Sternberg’s illustration is memorable: an analytical student can compare different business plans, a creative student can develop a new one, and a practical student can make a plan actually succeed. Most people lead with one of these profiles while being adequate in the others. Traditional schooling and testing heavily reward analytical intelligence, which is why some clearly capable people never score well on formal assessments.
Can You Become More Intelligent?
The idea that believing in your own capacity to grow (a “growth mindset”) can boost intelligence has become enormously popular. The actual evidence is far more restrained. The strongest studies, those with large sample sizes and high data quality, find effect sizes that are essentially zero, ranging from a Cohen’s d of -0.01 to +0.065. A large randomized trial of over 6,500 students in Norway found an effect size of just 0.025 on math course enrollment and passing rates. Believing you can improve is not harmful, but it doesn’t appear to meaningfully raise cognitive ability on its own.
What does make a measurable difference is sustained intellectual engagement over time. Learning a new skill, reading widely, solving complex problems, and working in cognitively demanding jobs all help maintain and build crystallized intelligence.
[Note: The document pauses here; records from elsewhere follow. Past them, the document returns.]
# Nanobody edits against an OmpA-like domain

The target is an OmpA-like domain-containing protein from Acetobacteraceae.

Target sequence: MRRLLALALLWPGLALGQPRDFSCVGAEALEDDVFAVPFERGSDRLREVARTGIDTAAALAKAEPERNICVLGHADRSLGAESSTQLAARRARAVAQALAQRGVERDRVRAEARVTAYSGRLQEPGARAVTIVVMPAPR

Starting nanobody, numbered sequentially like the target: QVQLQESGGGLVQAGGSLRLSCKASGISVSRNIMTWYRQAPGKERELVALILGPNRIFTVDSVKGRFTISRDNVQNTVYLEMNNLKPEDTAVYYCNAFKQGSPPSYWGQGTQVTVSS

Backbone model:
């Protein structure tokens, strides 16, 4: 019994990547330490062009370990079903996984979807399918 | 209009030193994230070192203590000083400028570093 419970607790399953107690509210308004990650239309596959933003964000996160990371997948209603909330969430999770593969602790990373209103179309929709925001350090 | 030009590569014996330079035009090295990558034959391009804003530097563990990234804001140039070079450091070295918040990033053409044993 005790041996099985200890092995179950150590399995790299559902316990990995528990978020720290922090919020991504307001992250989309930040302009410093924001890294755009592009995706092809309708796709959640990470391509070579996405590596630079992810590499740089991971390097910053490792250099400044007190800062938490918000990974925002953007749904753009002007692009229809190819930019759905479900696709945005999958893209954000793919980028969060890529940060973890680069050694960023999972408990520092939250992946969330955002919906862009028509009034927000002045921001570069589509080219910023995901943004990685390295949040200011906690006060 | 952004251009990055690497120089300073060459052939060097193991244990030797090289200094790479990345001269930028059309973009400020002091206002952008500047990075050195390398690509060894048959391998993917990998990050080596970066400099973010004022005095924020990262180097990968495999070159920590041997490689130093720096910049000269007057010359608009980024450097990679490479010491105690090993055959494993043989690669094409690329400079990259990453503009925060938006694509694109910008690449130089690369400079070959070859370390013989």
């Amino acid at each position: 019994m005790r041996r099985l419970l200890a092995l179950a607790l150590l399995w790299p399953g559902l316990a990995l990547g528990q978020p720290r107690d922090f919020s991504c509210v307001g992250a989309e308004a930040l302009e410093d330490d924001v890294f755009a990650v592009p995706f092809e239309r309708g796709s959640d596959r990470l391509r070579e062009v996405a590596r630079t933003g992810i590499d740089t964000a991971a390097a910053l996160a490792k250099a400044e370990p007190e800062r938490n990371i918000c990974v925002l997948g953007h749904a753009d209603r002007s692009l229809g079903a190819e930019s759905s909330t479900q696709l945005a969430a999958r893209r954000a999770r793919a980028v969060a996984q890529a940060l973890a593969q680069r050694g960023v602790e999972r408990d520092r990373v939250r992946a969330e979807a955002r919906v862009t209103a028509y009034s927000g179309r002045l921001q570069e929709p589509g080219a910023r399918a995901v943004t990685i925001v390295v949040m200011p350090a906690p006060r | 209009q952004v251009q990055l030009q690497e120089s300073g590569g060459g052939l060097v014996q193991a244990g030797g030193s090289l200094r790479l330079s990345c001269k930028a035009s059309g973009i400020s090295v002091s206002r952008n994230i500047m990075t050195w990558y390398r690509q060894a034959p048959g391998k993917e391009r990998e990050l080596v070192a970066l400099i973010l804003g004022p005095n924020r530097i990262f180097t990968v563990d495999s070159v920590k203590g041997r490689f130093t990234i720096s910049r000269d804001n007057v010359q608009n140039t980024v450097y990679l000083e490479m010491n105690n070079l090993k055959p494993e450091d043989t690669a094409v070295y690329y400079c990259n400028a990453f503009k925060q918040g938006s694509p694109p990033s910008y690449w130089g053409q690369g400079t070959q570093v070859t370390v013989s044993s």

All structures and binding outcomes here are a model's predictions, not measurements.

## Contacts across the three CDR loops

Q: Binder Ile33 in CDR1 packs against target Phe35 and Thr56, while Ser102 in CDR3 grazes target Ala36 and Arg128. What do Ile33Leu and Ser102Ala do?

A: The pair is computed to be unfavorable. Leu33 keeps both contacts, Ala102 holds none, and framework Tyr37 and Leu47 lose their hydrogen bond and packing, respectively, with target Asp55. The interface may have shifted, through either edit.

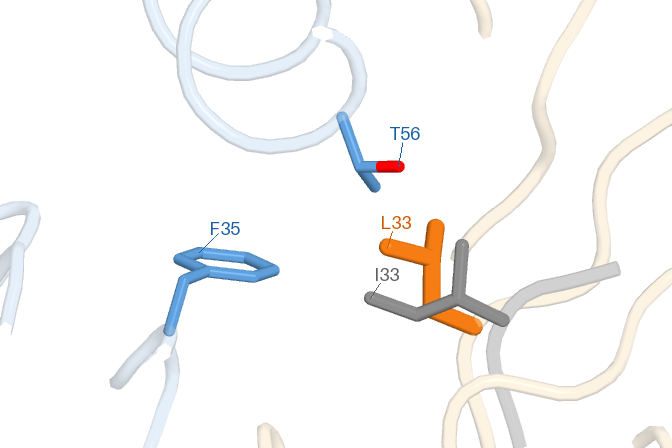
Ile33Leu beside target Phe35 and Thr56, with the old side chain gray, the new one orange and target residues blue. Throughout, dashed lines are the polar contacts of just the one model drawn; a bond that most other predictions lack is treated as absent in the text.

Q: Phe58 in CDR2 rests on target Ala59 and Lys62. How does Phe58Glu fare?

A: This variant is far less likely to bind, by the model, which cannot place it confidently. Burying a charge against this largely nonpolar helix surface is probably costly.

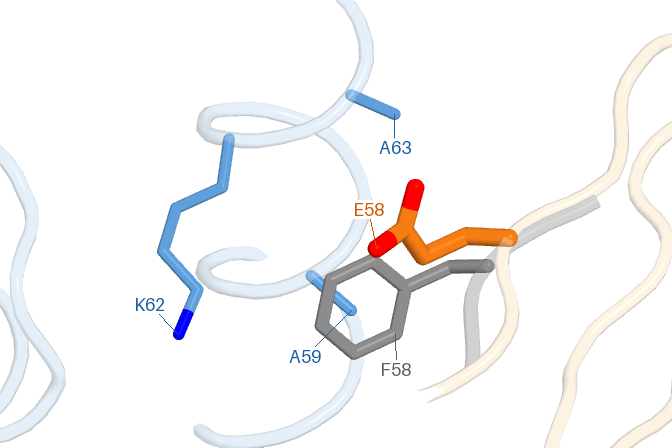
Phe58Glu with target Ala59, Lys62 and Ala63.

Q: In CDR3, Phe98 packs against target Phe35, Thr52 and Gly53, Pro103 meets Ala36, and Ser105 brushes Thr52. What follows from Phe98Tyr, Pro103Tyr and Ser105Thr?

For fluid intelligence, the picture is less encouraging: while aerobic exercise and good sleep support healthy brain function, no intervention has been shown to dramatically raise fluid intelligence beyond its genetic ceiling. The practical upside is that crystallized intelligence, the type most useful in daily life and careers, is highly responsive to effort and experience at any age.
IQ Scores in Context
Most intelligence tests use a scoring system where the average is 100 and the standard deviation is 15 points. About 68% of the population falls between 85 and 115. This bell curve is useful for identifying extremes (learning disabilities on one end, giftedness on the other) but tells you less about the middle. Two people with identical IQ scores can have wildly different cognitive profiles, one excelling in verbal reasoning while the other dominates spatial tasks.
It’s also worth noting that the long-documented trend of rising IQ scores across generations, known as the Flynn effect, may not reflect genuine increases in underlying intelligence. A 2025 analysis of Norwegian military data spanning seven decades found that observed score increases were driven mainly by improvements on one specific subtest (figure matrices) rather than a general rise in mental ability. The subsequent decline in scores, often called the “reverse Flynn effect,” was similarly driven by drops in word comprehension and numerical reasoning, not a broad cognitive decline. Educational reforms and cultural shifts in how people engage with certain types of problems likely explain both trends better than any real change in human brainpower.